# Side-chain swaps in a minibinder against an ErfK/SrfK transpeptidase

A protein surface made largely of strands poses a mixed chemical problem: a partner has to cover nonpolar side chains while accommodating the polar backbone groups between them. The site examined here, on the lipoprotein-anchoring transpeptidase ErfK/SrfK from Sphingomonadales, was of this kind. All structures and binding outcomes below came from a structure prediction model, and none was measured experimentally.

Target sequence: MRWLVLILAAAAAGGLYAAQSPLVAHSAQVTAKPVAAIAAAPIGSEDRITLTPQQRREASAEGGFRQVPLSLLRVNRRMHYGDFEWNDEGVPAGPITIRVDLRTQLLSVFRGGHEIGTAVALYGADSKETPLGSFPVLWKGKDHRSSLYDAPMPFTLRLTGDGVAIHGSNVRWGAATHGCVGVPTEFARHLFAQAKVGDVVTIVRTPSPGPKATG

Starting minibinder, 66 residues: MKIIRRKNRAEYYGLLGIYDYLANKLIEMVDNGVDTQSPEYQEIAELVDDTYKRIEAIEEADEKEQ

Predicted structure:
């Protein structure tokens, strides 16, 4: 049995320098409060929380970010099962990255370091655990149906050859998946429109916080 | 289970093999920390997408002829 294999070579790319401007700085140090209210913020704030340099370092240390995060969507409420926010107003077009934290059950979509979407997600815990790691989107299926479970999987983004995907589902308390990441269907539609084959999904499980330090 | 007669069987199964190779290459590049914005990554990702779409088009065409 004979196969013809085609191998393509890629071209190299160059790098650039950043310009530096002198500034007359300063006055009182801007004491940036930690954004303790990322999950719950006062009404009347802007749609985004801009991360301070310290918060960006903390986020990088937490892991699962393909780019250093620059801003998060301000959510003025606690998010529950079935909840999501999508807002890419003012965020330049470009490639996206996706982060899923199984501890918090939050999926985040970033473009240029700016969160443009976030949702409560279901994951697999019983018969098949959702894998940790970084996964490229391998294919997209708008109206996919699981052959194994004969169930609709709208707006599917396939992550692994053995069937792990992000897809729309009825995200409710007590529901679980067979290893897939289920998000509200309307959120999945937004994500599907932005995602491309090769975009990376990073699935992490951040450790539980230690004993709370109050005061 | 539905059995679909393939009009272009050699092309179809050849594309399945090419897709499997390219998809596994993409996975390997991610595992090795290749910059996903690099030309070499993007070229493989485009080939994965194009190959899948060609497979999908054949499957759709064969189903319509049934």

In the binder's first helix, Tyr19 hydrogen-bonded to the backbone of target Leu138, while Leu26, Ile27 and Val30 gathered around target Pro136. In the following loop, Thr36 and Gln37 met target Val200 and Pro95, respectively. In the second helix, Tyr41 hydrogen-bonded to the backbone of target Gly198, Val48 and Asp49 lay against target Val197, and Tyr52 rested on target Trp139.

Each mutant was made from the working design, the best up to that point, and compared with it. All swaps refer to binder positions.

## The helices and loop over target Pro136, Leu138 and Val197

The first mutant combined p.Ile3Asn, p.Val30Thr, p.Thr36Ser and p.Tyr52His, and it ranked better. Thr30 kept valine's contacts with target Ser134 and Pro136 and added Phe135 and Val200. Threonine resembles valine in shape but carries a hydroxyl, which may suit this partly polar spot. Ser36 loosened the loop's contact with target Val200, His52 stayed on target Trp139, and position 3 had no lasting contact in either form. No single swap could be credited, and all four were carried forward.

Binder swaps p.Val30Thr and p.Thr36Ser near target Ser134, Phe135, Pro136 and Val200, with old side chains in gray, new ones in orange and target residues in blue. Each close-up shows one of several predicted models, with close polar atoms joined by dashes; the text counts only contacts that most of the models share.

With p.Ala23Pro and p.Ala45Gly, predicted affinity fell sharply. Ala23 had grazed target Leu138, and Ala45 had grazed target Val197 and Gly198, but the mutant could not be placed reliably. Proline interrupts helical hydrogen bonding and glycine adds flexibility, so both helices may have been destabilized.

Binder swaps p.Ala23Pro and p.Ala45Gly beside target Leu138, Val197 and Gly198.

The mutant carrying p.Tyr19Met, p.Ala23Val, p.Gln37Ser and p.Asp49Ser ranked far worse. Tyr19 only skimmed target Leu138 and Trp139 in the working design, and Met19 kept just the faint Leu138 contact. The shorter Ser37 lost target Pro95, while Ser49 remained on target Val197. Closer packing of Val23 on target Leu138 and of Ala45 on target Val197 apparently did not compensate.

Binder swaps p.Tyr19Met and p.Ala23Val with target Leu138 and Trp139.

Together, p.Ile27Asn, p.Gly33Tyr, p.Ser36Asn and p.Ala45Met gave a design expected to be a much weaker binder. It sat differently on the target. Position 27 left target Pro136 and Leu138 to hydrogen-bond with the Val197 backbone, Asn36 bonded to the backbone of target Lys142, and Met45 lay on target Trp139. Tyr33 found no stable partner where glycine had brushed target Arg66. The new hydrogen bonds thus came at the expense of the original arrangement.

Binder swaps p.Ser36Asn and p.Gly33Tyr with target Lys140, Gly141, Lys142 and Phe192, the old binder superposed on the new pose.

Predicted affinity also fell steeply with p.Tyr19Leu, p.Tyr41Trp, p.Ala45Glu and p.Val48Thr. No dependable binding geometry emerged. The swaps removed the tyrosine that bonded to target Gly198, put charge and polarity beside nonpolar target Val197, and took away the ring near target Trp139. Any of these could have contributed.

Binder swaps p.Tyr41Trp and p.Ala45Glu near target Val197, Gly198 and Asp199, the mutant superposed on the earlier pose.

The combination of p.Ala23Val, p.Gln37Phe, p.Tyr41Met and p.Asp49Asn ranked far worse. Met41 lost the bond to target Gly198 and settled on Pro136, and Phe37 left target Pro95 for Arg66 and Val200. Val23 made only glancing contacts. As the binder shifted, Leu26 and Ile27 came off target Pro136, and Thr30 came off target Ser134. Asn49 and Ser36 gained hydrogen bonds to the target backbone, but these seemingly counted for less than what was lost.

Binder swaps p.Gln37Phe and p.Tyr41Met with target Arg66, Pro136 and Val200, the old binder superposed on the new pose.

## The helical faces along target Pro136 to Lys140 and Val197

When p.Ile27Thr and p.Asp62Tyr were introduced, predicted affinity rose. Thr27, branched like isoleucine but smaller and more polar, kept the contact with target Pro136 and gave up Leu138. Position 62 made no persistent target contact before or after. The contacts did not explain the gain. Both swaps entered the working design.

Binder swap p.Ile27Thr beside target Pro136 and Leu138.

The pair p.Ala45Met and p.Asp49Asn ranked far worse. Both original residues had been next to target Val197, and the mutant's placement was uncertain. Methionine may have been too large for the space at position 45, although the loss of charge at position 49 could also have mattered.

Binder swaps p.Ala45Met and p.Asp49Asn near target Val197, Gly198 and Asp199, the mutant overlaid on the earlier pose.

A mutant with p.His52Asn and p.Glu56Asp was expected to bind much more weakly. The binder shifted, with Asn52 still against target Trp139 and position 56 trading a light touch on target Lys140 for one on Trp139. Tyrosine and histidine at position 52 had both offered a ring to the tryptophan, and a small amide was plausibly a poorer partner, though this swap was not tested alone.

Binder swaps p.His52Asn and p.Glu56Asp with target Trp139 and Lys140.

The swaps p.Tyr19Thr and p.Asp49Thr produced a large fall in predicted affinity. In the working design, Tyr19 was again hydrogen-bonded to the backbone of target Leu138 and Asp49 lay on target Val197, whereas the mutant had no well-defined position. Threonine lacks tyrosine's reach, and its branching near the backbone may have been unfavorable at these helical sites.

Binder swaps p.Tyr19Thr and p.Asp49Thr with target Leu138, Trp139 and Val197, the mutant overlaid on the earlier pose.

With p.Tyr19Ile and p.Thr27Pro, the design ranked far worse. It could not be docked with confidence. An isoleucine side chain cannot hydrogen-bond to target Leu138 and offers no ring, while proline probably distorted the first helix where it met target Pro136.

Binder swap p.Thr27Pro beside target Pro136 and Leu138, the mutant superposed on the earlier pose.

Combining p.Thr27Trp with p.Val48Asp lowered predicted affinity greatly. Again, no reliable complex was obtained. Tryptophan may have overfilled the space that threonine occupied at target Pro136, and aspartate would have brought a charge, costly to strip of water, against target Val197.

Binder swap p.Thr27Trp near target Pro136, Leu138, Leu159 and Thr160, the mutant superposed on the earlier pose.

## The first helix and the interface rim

Your instructions >> In the listing above, find each line where "shifted" occurs and copy it.

Solution to the exercise >>
The combination of p.Ala23Val, p.Gln37Phe, p.Tyr41Met and p.Asp49Asn ranked far worse. Met41 lost the bond to target Gly198 and settled on Pro136, and Phe37 left target Pro95 for Arg66 and Val200. Val23 made only glancing contacts. As the binder shifted, Leu26 and Ile27 came off target Pro136, and Thr30 came off target Ser134. Asn49 and Ser36 gained hydrogen bonds to the target backbone, but these seemingly counted for less than what was lost.
A mutant with p.His52Asn and p.Glu56Asp was expected to bind much more weakly. The binder shifted, with Asn52 still against target Trp139 and position 56 trading a light touch on target Lys140 for one on Trp139. Tyrosine and histidine at position 52 had both offered a ring to the tryptophan, and a small amide was plausibly a poorer partner, though this swap was not tested alone.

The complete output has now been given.